We went on our hike. Our guide, Gilberto, was young and not that used to dealing with foreigners who spoke only a little spanish, but he warmed up as we went along and was really quite friendly. The hike went through town and out into the town's communal land. It was very misty and raining lightly when we started, which wasn't a big problem because we had hiking boots and rain gear. The communal land was all forested. I'm not sure whether it's technically a cloud forest, because they sometimes get sun, but we were certainly enveloped by cloud. The trees were a mix of pine and oak, with a few cypress and arbutus trees thrown in. Many of the trees supported bromeliads, some of which were flowering. There were many other small flowers as we walked along. We saw deer and dog tracks, but the only animal we encountered was a well camouflaged newt that Gilberto spotted. We heard some birds, but saw very few. Apparently they don't like the rain.

The clouds lifted and the rain stopped on our way back to town. We got a reasonably nice view of the valley below. Gilberto brought us to a restaurant which serves trout. Many of the communities in the area maintain trout ponds; in addition to serving them in restaurants, some tourists come to the area to fish. We were the only customers in the restaurant, so we wondered whether they had opened it just for us, however it seems we were just there early as on our way out we passed several vehicles headed for the restaurant. The restaurant had a nice view of the river which presumably supplied the trout pond and the original trout. There were also some birds in the trees by the river. Most moved too fast for us to get a good look, but a hepatic tanager posed nicely for us, as well as a very pretty bird with a distinctively patterned black and yellow head that we haven't identified but is probably some sort of warbler.

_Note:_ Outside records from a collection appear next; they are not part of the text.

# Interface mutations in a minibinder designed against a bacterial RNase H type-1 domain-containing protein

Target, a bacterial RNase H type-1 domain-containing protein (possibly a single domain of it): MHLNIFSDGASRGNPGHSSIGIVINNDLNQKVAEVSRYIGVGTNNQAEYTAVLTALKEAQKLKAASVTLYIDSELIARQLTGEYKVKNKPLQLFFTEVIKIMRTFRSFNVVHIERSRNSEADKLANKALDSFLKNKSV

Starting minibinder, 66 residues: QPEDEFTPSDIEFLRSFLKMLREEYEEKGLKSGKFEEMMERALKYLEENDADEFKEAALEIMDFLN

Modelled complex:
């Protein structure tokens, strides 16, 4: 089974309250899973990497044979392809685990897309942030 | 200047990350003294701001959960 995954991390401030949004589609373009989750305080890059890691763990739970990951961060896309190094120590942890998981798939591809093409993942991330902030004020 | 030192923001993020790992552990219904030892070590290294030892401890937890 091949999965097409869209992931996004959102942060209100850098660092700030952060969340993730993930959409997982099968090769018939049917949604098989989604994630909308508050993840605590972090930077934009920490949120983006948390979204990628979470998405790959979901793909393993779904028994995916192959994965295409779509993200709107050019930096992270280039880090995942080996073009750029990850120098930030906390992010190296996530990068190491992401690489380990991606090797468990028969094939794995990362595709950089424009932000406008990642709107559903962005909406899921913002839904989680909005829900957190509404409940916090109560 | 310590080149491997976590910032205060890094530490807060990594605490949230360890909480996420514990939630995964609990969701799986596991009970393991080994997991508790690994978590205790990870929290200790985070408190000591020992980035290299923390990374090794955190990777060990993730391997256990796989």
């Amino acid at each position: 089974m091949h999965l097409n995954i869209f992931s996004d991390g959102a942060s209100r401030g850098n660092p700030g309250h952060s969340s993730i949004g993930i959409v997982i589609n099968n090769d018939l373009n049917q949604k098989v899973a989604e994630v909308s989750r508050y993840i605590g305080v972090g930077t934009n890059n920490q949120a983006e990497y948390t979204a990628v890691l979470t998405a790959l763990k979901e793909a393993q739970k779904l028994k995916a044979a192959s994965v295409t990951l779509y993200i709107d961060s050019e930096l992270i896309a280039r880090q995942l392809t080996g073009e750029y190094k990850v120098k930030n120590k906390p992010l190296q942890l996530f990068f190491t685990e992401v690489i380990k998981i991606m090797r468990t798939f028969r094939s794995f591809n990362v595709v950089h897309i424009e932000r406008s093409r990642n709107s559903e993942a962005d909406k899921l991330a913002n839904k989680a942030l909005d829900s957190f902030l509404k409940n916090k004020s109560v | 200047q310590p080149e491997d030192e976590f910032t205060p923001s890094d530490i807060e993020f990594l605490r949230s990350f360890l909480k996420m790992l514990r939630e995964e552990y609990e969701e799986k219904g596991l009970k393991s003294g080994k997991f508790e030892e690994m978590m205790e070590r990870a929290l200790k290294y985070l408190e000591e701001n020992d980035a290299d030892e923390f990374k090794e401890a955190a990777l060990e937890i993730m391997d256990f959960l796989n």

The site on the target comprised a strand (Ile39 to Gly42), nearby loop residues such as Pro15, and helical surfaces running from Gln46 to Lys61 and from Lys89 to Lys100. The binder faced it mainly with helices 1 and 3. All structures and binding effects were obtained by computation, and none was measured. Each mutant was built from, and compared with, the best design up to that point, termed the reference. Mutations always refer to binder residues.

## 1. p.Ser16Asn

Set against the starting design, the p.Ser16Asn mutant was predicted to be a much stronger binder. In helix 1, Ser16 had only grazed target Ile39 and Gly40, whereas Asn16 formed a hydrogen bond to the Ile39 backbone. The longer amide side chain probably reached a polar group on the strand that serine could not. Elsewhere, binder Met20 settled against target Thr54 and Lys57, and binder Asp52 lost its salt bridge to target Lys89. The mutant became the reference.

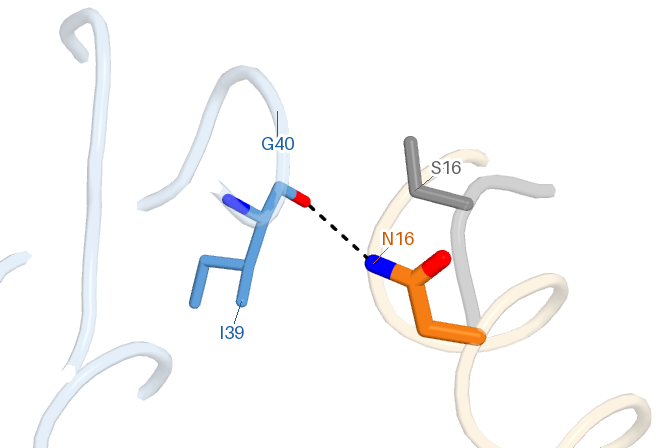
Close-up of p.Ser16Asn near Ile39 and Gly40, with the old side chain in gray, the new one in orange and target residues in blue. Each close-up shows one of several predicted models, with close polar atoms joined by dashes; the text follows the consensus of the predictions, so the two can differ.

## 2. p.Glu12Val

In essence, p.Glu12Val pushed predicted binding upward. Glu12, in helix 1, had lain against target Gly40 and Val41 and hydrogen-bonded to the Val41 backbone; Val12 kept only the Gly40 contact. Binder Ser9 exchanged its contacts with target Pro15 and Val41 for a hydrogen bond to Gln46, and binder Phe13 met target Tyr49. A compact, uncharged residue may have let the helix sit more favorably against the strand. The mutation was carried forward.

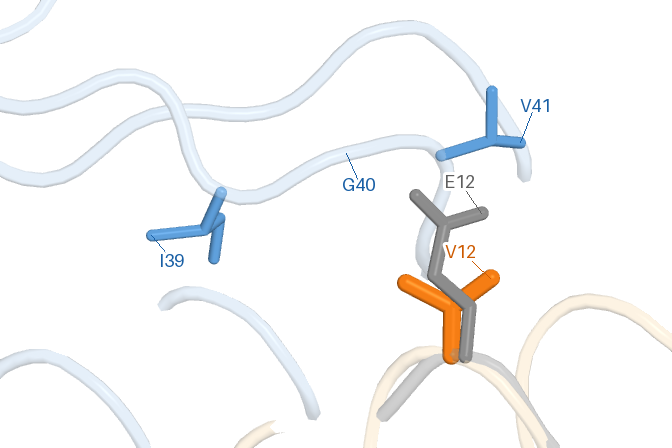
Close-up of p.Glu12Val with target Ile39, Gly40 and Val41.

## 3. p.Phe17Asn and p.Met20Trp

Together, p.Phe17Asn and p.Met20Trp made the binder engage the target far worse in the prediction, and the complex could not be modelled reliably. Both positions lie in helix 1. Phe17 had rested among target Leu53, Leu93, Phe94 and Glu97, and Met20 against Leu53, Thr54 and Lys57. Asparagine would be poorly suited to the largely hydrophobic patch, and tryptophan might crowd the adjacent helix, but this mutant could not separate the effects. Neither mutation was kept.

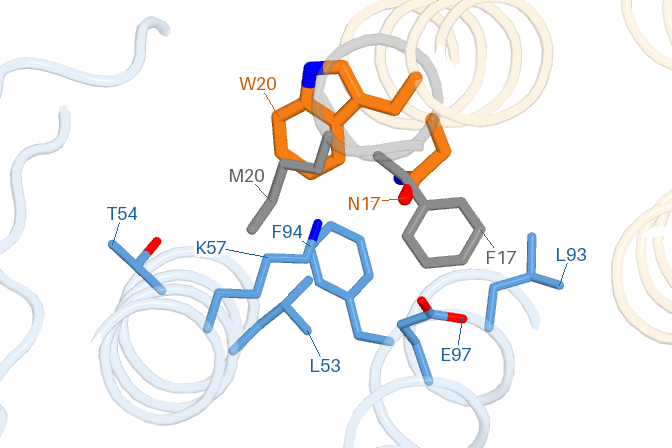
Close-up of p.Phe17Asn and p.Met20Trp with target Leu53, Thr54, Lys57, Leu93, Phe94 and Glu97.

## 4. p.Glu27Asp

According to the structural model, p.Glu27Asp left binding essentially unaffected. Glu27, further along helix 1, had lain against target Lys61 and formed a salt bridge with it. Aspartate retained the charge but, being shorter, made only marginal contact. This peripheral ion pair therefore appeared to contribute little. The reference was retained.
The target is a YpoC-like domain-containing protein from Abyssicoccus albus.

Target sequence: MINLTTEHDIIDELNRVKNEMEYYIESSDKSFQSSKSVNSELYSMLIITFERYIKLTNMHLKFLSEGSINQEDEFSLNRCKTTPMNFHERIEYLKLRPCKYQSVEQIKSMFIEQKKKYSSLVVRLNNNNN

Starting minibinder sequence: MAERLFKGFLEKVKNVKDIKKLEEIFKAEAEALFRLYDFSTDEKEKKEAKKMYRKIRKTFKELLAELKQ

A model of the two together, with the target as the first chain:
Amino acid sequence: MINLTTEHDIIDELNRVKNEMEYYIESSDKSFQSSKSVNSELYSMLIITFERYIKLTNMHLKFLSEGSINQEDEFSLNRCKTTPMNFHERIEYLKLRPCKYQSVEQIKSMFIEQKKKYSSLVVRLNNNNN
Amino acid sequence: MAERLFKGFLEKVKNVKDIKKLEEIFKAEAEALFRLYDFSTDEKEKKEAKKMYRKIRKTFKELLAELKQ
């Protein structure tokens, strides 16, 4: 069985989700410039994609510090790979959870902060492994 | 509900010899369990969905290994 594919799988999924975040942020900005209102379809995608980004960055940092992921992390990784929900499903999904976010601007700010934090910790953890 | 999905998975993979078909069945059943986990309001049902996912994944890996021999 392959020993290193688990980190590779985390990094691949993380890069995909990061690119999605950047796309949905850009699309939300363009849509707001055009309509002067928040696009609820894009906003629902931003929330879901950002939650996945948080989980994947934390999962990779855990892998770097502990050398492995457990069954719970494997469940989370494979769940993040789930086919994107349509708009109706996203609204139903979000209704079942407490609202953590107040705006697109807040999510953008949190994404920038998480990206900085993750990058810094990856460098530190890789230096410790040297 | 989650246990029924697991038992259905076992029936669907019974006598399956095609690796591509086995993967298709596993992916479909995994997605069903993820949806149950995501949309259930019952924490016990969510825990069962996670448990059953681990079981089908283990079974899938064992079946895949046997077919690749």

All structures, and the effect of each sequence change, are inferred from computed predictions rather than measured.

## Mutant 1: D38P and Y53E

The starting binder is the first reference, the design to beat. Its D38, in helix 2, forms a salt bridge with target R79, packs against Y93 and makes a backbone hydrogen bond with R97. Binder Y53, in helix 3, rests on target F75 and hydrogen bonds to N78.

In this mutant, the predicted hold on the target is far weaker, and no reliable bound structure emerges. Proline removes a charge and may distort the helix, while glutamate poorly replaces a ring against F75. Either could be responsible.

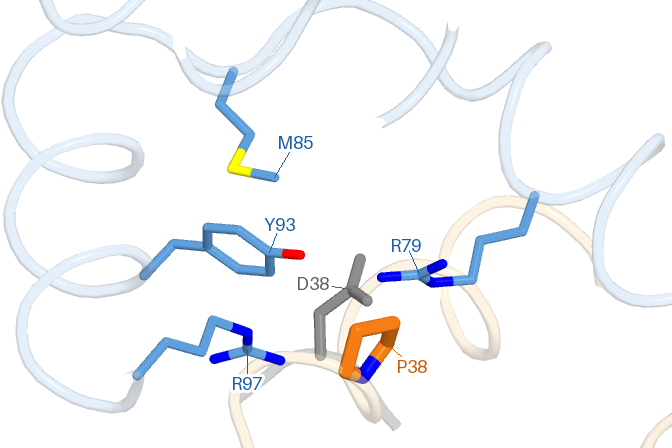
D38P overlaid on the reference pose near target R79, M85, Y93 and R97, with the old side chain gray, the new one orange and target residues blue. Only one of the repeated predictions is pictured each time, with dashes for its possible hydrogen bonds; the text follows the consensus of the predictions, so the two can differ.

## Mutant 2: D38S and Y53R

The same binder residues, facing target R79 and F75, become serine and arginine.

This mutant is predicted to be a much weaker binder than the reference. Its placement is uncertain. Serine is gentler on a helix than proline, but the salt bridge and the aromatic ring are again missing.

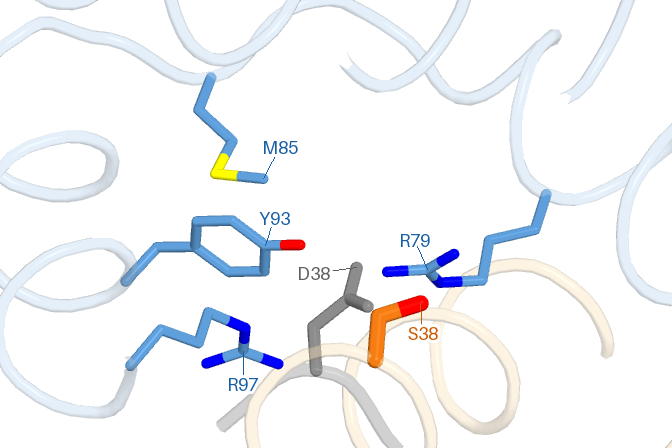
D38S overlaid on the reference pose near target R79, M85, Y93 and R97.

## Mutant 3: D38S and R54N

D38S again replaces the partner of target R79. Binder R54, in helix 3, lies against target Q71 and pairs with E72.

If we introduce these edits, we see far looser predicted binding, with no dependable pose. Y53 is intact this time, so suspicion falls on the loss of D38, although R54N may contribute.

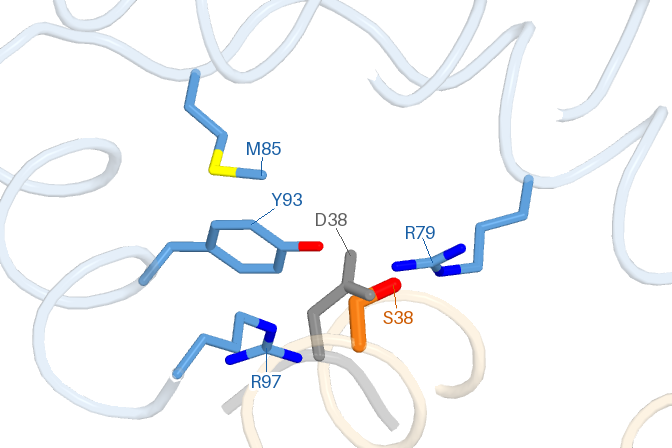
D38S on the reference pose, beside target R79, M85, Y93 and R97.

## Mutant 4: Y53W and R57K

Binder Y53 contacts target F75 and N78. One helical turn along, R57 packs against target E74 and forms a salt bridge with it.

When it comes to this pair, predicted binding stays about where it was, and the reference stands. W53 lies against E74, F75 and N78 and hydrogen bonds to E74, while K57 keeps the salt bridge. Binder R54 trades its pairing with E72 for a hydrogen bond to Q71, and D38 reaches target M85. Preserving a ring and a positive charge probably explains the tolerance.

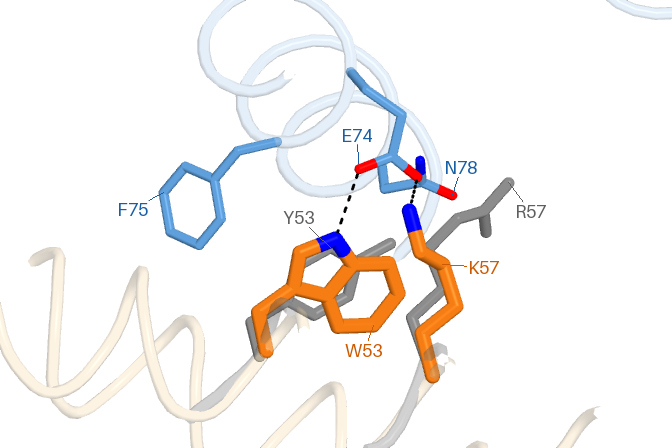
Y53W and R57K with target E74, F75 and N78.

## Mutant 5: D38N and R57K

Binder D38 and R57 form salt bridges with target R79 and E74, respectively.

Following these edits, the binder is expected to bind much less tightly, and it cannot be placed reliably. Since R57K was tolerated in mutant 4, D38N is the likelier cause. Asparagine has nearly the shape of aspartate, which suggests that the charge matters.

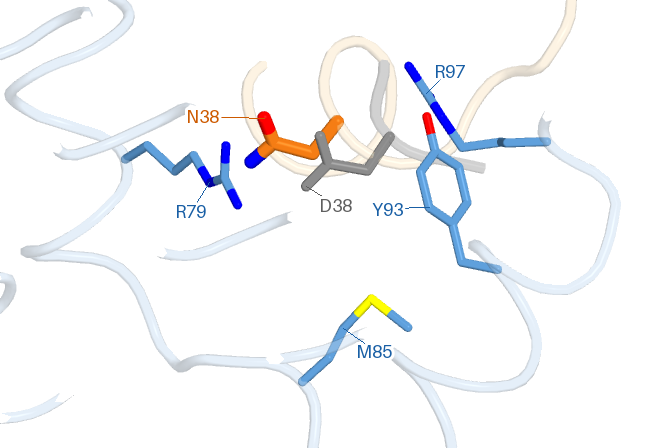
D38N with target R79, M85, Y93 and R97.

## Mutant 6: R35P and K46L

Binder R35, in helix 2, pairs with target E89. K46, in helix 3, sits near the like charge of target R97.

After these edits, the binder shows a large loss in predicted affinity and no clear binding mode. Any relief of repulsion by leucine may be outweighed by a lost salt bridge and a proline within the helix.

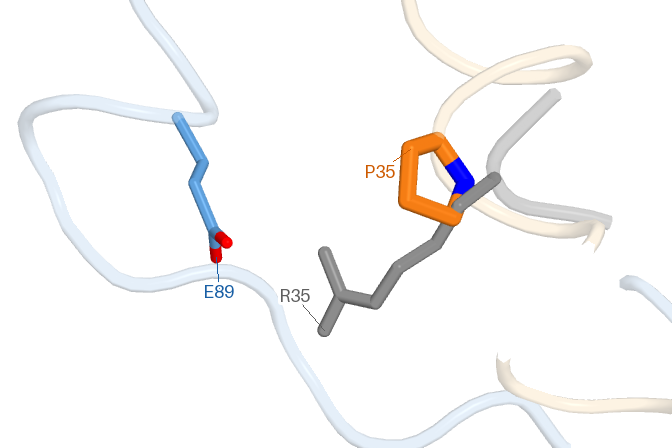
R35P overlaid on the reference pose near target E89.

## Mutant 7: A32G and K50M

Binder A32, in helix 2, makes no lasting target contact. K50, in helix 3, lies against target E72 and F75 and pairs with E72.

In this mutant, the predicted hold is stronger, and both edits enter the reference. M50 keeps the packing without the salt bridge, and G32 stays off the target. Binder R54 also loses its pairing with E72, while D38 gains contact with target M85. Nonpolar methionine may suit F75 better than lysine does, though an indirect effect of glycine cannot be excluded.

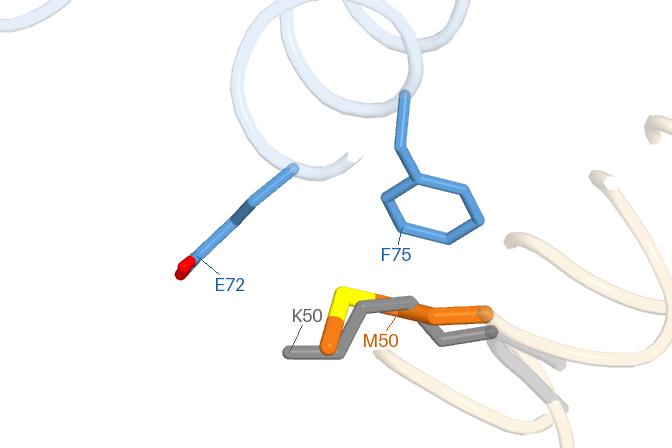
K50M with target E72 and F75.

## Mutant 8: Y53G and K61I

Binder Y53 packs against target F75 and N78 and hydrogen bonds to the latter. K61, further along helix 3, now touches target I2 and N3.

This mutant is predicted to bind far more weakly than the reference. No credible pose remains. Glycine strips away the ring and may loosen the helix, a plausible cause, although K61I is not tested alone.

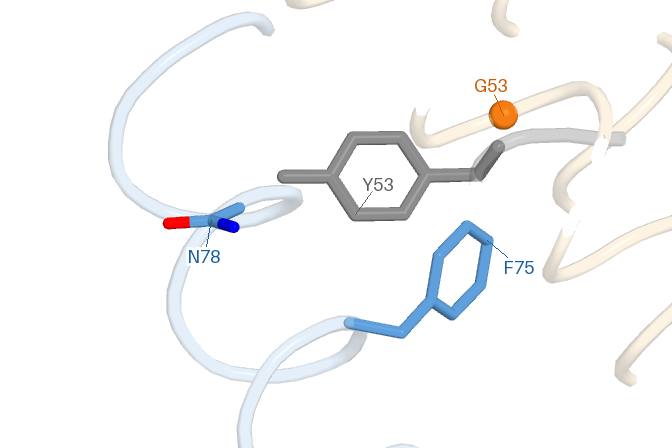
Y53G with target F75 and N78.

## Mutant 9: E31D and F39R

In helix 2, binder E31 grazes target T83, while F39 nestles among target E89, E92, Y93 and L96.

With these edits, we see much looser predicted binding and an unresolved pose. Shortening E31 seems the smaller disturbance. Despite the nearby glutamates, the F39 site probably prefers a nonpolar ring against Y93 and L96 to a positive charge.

We went back to the cabanas and packed up our things. I stopped at the comedor to ask whether we could get a refund for two of the four nights, since we were leaving early. I was told that we had to stop by the office in town, which supposedly was open until 5pm. We got to the office about 3:40pm, but the door was locked, so we were out the 1100 pesos for the two nights. We shouldn't have paid in advance.

I don't think we'll be going back to Ixtlan.